[[ Data to use open ]]
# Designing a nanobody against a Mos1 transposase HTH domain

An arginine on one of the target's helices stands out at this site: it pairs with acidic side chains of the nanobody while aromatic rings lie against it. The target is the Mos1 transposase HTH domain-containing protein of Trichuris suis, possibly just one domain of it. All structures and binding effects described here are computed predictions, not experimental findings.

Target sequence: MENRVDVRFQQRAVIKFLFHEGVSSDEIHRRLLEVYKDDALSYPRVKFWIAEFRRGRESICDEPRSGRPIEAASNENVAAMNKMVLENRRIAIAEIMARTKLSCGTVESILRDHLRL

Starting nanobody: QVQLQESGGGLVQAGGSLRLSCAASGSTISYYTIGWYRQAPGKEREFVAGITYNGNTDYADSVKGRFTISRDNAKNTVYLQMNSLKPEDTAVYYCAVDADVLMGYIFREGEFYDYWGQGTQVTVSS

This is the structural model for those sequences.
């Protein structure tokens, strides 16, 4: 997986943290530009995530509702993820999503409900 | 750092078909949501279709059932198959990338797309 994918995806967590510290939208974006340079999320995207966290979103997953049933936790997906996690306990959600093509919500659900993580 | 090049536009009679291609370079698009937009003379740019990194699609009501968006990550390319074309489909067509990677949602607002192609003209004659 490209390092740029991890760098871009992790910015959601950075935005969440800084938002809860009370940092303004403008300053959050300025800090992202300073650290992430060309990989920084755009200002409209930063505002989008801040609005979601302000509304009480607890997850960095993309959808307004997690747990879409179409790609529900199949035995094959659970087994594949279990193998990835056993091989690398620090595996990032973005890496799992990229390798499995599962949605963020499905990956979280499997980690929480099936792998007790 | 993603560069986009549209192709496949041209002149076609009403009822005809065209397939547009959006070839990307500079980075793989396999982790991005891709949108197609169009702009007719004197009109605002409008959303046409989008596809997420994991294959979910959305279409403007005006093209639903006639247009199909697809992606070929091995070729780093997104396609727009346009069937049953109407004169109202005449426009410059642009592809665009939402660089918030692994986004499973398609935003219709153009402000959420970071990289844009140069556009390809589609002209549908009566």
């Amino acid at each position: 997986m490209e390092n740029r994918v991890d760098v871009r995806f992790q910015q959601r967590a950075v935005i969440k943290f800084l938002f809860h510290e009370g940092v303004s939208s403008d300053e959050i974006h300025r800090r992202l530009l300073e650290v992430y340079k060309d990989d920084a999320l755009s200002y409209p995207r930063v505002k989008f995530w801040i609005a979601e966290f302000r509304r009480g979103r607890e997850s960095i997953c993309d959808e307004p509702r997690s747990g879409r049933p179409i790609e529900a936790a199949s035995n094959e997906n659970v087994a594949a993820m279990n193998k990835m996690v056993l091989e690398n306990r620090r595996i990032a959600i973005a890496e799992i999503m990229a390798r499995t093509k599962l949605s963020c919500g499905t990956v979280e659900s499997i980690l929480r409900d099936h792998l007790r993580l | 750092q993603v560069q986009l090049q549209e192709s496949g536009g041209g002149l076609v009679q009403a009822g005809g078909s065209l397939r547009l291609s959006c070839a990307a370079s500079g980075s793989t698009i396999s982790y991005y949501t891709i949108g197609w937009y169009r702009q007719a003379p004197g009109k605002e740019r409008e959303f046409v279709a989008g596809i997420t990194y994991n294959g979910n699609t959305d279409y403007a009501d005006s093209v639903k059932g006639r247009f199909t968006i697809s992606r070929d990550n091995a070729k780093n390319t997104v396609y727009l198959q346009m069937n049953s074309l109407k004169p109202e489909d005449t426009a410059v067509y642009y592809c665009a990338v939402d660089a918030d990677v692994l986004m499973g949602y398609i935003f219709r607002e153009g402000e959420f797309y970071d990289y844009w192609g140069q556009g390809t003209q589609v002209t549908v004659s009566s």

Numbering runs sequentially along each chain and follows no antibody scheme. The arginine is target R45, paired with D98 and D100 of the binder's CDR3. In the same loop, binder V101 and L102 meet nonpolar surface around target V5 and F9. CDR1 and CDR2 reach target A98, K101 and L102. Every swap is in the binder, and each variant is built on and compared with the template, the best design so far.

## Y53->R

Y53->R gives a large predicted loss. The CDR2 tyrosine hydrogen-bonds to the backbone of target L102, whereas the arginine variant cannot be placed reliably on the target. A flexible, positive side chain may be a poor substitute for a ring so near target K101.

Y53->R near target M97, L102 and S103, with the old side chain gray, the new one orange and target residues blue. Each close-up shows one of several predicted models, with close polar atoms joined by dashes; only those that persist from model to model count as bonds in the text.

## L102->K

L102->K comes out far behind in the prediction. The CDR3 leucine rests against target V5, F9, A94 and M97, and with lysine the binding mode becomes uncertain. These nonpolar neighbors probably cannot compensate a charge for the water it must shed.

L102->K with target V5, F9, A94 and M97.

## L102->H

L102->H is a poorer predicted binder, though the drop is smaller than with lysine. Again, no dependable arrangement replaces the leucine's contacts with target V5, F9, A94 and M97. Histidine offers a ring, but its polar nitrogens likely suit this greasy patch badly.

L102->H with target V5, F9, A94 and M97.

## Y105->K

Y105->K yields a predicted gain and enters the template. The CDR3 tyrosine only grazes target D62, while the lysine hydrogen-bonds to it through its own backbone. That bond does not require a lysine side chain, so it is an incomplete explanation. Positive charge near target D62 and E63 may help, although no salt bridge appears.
[[ Data to use closed ]]
Out of the entries, pull every line that mentions "transposase".

# Designing a nanobody against a Mos1 transposase HTH domain
An arginine on one of the target's helices stands out at this site: it pairs with acidic side chains of the nanobody while aromatic rings lie against it. The target is the Mos1 transposase HTH domain-containing protein of Trichuris suis, possibly just one domain of it. All structures and binding effects described here are computed predictions, not experimental findings.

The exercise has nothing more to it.